Overview#

This notebook contains content from the Whirlwind Tour of Python by Jake VanderPlas

One feature of Python that makes it so useful is the fact that it contains tools for a wide range of tasks. On top of this, there is a broad ecosystem of third-party modules that offer more specialized functionality.

Note

Python modules are a set of useful functions that eliminate the need for writing codes from scratch.

A Python module is a reusable chunk of code that you can import in your own projects so you don’t have to write all the code by yourself. There are around 140000 available Python projects and one way to discover and install them is to use the Python Package Index (PyPI). Note that we will use another way to install Python modules since we work with the open source data science platform Anaconda (as a general rule, you shouldn’t use PyPI in Anaconda).

Built-in modules#

Python’s standard library contains many useful built-in modules, which you can read about fully in Python’s documentation. Any of these can be imported with the import statement. Here is a short list of some of the modules you might wish to explore and learn about:

  • os and sys: Tools for interfacing with the operating system, including navigating file directory structures and executing shell commands

  • math and cmath: Mathematical functions and operations on real and complex numbers

  • itertools: Tools for constructing and interacting with iterators and generators

  • functools: Tools that assist with functional programming

  • random: Tools for generating pseudorandom numbers

  • pickle: Tools for object persistence: saving objects to and loading objects from disk

  • json and csv: Tools for reading JSON-formatted and CSV-formatted files.

  • urllib: Tools for doing HTTP and other web requests.

You can find information on these, and many more, in the Python standard library documentation: https://docs.python.org/3/library/.

Important modules#

Here a list of some of the modules we will use frequently:

  • pandas is a fast, powerful, flexible and easy to use open source data analysis and manipulation tool. We will use pandas regularly in our course and you will find all relevant content in this introduction to pandas

  • NumPy offers tools for scientific computing like mathematical functions and random number generators.

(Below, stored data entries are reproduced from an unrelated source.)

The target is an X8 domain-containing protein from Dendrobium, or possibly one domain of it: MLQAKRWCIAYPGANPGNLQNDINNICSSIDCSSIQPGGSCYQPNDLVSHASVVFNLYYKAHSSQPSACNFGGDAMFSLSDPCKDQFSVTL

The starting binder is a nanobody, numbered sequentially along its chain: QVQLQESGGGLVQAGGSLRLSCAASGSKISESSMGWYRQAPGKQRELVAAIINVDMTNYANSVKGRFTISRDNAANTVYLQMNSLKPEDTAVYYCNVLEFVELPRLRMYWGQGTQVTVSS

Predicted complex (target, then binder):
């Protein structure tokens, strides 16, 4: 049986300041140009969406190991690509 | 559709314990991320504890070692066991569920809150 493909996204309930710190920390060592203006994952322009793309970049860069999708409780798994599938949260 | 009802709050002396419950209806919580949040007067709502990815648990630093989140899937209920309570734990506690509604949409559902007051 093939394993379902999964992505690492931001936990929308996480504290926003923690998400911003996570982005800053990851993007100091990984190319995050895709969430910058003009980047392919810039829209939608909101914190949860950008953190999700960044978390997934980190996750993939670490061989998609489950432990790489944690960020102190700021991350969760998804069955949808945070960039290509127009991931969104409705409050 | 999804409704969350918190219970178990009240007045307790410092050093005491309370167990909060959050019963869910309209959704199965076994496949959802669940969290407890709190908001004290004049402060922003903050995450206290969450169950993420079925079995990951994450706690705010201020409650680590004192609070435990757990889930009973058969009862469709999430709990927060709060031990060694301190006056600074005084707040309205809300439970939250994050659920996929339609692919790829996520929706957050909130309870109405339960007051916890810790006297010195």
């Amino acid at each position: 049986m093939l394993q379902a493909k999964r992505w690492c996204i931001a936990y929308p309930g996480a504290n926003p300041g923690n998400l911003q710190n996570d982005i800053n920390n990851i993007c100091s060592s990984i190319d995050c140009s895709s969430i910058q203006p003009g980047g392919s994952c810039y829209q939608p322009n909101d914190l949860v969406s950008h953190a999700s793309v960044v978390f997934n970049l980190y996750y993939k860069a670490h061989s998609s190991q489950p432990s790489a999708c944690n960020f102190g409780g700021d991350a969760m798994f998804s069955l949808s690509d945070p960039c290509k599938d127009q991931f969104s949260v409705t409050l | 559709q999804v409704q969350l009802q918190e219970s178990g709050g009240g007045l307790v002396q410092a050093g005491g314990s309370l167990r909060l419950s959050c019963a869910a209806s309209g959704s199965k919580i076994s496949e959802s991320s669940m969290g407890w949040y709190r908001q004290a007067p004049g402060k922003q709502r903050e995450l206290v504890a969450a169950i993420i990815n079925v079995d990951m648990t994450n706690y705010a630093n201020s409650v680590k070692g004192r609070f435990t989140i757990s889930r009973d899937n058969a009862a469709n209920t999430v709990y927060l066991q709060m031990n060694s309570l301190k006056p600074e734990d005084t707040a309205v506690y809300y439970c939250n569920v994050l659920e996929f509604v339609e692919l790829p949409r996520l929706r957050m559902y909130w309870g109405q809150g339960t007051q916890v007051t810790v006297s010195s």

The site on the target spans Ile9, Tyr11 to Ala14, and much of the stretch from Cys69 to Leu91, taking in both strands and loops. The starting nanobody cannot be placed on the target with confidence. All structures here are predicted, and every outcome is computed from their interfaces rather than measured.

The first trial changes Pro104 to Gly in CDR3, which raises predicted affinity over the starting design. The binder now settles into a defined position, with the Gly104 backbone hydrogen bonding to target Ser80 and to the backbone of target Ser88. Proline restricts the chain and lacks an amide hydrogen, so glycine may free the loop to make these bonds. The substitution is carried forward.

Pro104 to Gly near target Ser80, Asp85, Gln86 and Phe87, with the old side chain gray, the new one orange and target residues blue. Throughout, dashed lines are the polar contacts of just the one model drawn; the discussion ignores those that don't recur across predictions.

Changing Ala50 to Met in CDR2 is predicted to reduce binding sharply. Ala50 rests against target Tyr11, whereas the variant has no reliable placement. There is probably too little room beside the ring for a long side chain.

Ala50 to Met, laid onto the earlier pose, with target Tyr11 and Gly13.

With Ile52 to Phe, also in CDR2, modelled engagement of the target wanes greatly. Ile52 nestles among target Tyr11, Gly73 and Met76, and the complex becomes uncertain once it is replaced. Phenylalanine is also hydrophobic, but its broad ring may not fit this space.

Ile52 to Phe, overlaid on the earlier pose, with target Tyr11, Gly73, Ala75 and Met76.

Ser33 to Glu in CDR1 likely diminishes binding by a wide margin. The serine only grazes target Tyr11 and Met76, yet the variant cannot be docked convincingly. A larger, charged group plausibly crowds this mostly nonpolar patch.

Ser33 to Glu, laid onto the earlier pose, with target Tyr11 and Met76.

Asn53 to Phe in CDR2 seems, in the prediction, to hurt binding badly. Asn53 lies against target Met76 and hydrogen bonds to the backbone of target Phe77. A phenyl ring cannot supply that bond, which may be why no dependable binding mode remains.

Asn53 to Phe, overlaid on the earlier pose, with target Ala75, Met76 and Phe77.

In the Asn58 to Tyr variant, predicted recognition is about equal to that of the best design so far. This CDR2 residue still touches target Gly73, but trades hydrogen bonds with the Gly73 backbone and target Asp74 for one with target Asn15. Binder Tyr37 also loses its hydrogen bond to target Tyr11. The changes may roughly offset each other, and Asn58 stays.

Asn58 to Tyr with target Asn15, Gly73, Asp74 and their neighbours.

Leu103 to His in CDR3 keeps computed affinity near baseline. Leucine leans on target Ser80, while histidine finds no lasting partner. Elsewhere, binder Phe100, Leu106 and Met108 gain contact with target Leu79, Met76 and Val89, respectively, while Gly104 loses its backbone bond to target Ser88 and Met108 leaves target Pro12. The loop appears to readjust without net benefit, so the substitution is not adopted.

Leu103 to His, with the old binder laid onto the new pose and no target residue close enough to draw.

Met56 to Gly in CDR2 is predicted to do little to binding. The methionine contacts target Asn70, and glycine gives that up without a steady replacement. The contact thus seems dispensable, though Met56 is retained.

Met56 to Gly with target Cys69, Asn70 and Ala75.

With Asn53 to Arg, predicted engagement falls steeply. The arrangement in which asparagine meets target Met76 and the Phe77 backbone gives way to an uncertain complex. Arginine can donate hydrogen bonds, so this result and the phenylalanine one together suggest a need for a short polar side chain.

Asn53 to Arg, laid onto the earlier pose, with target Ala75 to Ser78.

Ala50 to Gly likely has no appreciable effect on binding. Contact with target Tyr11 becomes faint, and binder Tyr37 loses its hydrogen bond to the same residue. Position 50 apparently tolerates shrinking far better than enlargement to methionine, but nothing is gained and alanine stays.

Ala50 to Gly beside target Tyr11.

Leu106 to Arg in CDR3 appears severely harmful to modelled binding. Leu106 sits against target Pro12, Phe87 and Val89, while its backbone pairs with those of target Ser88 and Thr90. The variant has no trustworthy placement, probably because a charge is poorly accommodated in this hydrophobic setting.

  • SciPy contains algorithms for scientific computing.

  • matplotlib is a library for creating data visualizations.

  • Seaborn provides a high-level interface for drawing attractive and informative statistical graphics.

  • Altair is a simple, friendly and consistent API built on top of the powerful Vega-Lite visualization grammar of interactive graphics. This elegant simplicity produces beautiful and effective visualizations with a minimal amount of code.

  • plotly is a graphing library to make interactive, publication-quality graphs.

  • statsmodels includes statistical models, hypothesis tests, and data exploration.

  • scikit-learn provides a toolkit for applying common machine learning algorithms to data.

  • TensorFlow is an end-to-end open source platform for machine learning.

Import modules#

For loading built-in and third-party modules, Python provides the import statement. There are a few ways to use the statement, which we will briefly mention in this chapter, from most recommended to least recommended.

Explicit module import#

Explicit import of a module preserves the module’s content in a namespace. The namespace is then used to refer to its contents with a “.” between them. For example, here we’ll import the built-in math module and compute the cosine of pi:

import math
math.cos(math.pi)

Explicit module import by alias#

For longer module names, it’s not convenient to use the full module name each time you access some element. For this reason, we’ll commonly use the "import ... as ..." pattern to create a shorter alias for the namespace.

For example, the NumPy (Numerical Python) package, a popular third-party package useful for data science, is by convention imported under the alias np:

import numpy as np
np.cos(np.pi)

Explicit import of module contents#

Sometimes rather than importing the module namespace, you would just like to import a few particular items from the module. This can be done with the "from ... import ..." pattern.

For example, we can import just the cos function and the pi constant from the math module:

from math import cos, pi
cos(pi)

Implicit import#

Finally, it is sometimes useful to import the entirety of the module contents into the local namespace. This can be done with the "from ... import *" pattern:

from math import *
sin(pi) ** 2 + cos(pi) ** 2

This pattern should be used sparingly, if at all. The problem is that such imports can sometimes overwrite function names that you do not intend to overwrite, and the implicitness of the statement makes it difficult to determine what has changed.